Decreased resting membrane potential, making it easier for threshold to be reached
What effect does decreased extracellular calcium have on excitability of nerve and muscle cells?
Increased excitability, by decreasing the amount of positive charge that is repelling inwards movement of Na+ into cell
What are the biggest to smallest categories of nerve fibres?
A - 5-20 micrometres
B - <3 micrometres
C - 0.3 -1.3 micrometres
What are type A nerve subdivisions, and what they are responsible for?

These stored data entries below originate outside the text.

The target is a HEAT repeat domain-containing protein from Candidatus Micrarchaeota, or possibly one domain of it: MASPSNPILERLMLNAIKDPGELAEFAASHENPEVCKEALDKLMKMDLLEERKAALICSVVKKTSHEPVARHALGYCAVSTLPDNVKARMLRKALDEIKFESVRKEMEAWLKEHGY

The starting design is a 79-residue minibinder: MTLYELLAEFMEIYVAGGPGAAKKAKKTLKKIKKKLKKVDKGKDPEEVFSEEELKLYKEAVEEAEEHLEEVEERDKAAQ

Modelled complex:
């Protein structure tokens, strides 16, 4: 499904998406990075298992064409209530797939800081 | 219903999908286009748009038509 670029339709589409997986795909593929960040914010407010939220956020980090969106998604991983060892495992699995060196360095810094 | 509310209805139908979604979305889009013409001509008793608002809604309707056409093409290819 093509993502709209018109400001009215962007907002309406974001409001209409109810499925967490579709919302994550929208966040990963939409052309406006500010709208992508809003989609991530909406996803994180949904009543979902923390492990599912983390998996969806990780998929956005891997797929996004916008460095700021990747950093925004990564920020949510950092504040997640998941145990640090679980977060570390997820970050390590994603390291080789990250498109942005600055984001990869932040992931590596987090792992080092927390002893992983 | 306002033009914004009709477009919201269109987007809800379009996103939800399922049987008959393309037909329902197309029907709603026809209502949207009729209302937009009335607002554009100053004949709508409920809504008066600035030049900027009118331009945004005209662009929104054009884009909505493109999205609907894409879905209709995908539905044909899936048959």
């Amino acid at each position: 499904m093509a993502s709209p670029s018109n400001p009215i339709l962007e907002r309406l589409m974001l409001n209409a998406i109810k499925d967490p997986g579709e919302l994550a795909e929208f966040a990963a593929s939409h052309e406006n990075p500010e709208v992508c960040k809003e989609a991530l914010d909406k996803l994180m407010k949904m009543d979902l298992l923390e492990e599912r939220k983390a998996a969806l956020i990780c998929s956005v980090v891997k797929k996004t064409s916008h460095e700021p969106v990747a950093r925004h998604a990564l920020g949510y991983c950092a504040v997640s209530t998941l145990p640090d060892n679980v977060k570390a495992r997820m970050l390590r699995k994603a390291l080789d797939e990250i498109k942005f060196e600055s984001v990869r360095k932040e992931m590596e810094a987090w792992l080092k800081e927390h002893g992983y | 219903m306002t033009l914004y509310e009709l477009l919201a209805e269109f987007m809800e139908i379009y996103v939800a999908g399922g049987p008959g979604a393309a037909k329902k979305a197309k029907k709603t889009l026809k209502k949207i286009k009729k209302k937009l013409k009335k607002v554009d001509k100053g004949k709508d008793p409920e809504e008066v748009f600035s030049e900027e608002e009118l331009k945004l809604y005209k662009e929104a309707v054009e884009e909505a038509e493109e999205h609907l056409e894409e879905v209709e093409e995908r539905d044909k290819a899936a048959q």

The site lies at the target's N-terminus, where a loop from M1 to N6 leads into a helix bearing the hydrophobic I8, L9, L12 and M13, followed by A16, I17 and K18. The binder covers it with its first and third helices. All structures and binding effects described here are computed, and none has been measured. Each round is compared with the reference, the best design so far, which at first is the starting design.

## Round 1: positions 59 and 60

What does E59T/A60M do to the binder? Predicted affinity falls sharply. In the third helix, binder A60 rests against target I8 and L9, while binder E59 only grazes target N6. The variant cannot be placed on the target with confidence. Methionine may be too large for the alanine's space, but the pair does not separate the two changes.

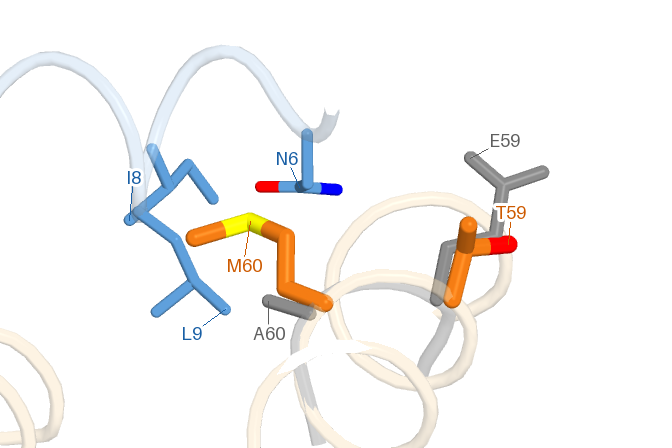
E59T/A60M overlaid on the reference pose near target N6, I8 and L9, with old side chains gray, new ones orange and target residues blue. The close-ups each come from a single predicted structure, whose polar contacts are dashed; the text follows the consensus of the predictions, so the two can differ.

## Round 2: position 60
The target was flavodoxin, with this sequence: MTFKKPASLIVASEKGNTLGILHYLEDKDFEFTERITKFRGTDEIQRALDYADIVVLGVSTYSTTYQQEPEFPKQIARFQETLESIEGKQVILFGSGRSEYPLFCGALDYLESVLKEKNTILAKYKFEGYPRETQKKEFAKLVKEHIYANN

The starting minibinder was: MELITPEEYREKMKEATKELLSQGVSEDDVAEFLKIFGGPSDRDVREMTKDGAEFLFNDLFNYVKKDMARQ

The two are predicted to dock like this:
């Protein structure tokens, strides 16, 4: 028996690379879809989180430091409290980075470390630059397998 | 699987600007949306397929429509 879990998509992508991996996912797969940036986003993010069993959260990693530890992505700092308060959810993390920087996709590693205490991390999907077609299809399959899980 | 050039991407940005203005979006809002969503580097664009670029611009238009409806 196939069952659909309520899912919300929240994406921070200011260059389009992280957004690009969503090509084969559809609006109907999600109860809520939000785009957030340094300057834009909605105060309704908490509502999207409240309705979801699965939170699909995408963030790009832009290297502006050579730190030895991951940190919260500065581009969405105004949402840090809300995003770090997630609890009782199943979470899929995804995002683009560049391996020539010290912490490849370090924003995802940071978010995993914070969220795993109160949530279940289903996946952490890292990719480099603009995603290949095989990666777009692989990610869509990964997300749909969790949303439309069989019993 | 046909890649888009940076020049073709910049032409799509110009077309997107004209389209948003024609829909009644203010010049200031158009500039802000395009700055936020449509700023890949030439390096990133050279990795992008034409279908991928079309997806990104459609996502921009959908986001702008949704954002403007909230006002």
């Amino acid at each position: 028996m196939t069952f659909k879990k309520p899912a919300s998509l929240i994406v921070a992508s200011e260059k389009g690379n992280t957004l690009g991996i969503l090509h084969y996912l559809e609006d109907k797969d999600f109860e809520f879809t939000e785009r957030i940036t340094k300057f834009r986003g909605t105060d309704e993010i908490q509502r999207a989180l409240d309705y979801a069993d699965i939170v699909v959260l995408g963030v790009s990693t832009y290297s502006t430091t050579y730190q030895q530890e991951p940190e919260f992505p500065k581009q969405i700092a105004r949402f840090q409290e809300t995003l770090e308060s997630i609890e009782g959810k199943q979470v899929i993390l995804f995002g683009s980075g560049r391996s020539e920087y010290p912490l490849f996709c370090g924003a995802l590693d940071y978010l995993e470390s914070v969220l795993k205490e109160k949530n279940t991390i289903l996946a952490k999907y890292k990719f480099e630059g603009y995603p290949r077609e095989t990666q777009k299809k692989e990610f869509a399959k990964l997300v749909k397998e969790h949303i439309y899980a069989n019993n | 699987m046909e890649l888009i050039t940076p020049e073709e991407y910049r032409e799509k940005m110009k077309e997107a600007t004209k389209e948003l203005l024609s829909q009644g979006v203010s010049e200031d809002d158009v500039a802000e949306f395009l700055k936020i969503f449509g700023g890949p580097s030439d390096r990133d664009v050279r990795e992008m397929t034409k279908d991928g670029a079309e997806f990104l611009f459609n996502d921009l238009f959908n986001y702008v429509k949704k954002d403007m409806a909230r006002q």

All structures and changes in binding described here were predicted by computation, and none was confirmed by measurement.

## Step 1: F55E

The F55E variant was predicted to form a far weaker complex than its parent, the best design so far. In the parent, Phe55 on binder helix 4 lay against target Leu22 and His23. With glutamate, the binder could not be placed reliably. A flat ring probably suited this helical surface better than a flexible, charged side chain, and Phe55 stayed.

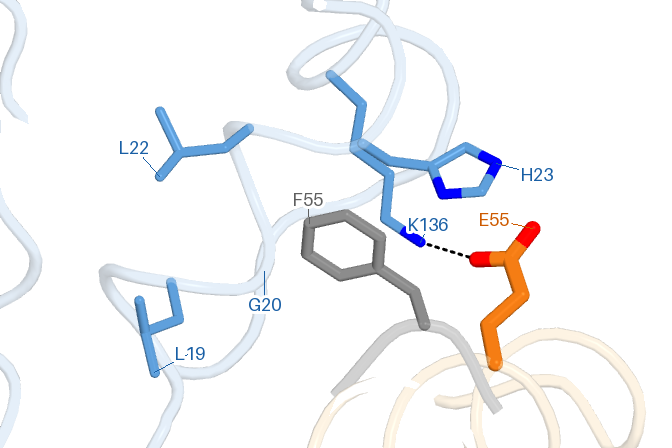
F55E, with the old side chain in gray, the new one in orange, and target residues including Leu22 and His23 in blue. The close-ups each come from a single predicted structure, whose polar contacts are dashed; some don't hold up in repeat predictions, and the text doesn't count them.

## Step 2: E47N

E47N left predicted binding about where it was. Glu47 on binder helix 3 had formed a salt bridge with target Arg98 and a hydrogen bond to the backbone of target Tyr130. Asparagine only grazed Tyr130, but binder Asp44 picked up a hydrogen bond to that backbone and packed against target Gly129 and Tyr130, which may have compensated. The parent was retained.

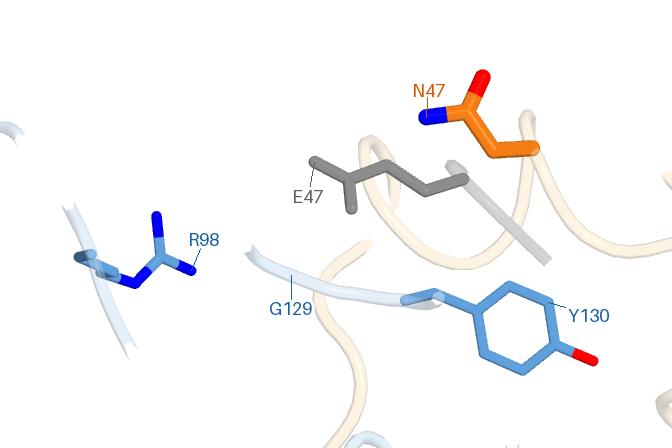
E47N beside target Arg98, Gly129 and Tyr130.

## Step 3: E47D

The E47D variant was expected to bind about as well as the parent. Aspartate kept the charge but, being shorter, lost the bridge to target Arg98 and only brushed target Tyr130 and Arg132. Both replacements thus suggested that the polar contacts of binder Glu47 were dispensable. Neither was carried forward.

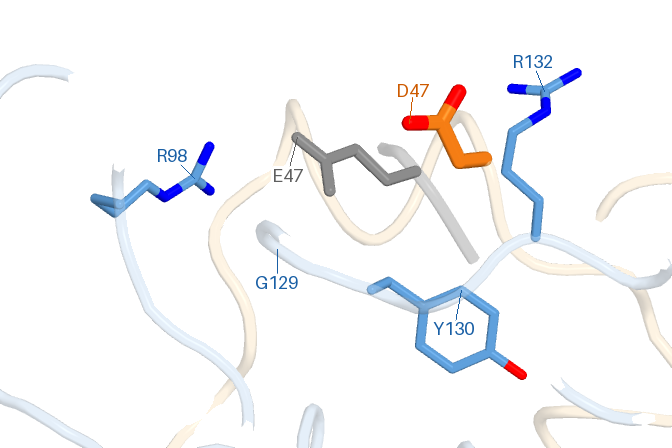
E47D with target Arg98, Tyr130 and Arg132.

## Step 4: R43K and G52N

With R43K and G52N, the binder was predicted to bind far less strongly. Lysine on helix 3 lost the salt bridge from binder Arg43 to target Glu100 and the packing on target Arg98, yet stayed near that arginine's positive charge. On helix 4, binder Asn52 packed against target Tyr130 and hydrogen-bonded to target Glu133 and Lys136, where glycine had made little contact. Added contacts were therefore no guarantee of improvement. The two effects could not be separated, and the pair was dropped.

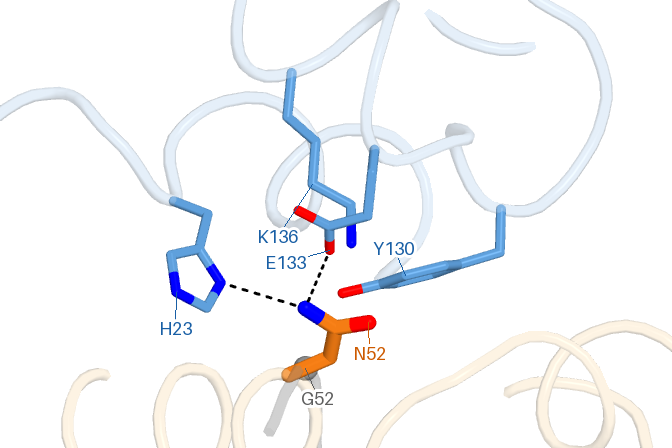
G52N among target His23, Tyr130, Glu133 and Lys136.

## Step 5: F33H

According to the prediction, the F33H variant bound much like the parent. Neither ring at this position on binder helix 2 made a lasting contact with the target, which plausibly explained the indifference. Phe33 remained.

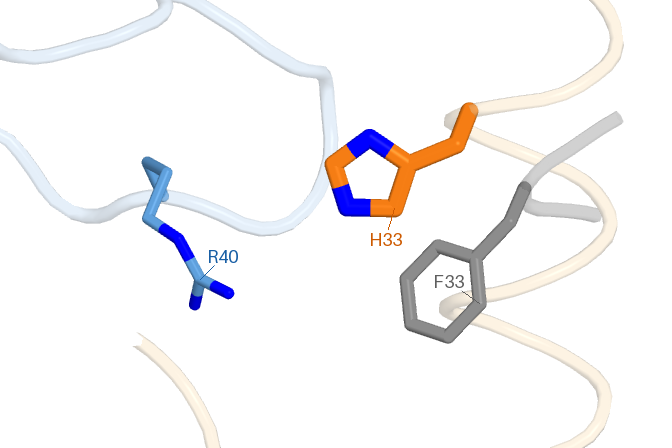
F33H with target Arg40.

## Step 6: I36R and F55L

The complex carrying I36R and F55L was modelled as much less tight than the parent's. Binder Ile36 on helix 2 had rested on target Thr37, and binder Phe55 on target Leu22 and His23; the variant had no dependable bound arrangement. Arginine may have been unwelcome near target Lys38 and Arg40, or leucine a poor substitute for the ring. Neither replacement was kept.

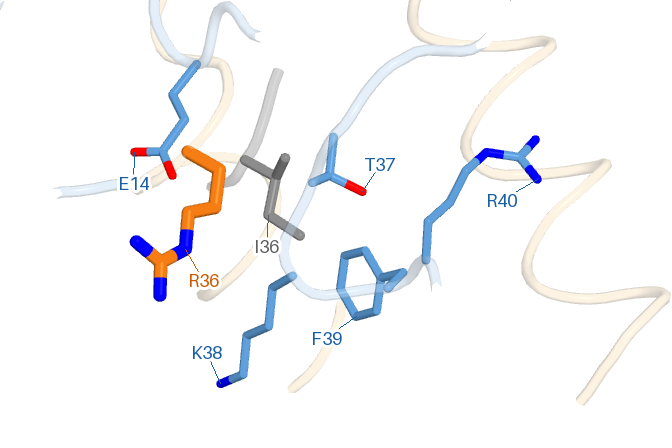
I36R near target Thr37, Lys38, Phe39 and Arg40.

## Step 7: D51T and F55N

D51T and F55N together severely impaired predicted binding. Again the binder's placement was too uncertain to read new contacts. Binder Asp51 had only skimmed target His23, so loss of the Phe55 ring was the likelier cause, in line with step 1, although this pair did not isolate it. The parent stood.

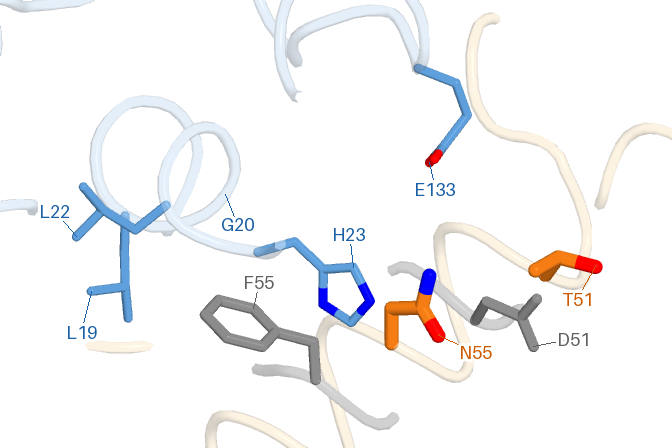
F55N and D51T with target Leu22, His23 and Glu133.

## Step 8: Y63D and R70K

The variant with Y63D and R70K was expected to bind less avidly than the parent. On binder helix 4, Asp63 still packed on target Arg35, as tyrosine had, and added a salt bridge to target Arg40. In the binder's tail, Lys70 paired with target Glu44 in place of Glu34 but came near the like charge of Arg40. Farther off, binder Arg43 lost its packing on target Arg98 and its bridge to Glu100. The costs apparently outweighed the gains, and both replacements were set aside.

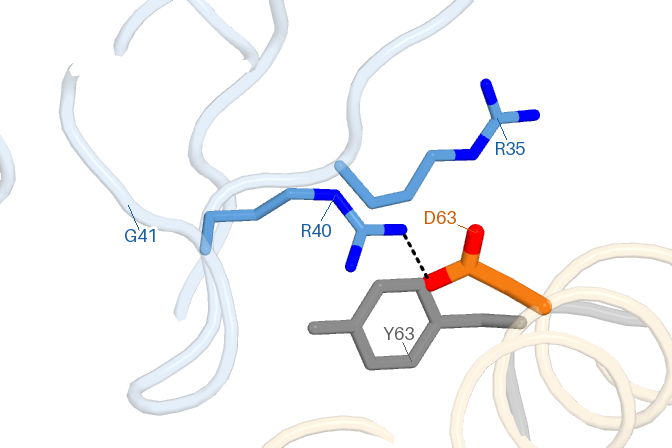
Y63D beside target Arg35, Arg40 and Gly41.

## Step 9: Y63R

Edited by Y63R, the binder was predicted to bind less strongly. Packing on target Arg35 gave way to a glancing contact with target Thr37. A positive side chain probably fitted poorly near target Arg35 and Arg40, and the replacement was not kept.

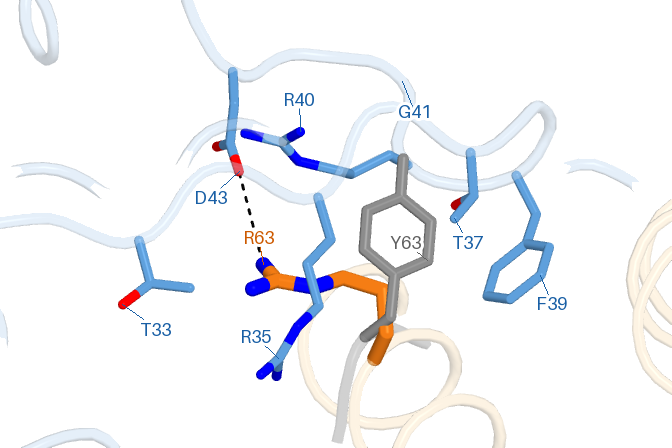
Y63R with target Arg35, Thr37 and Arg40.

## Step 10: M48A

“There’s a guy balancing”.
“A touch screen pressure cooker”
“And a motor”
“But it’s so cold, it hurts”
Alpha = Proprioception, somatic motor 12-20 microns
Beta = Touch, pressure 5-12 microns
Delta = motor to muscle spindles 3-6 microns
Gamma = cold, pain, touch 2-5 microns
In regards to hypoxia, pressure, and local anaesthetic, what are the susceptibilities of different nerve fibres? Pneumonic order of HPA axis
“Band was shit, so they had to go:
BACk to their ABCs but Can’t Be Arsed”
Hypoxia: B –> A –> C
Pressure: A –> B –> C
Anaesthetic (local): C –> B –> A
How is a skeletal muscle organised?
Muscle = combined sum of organised muscle cells - called ‘muscle fibres’.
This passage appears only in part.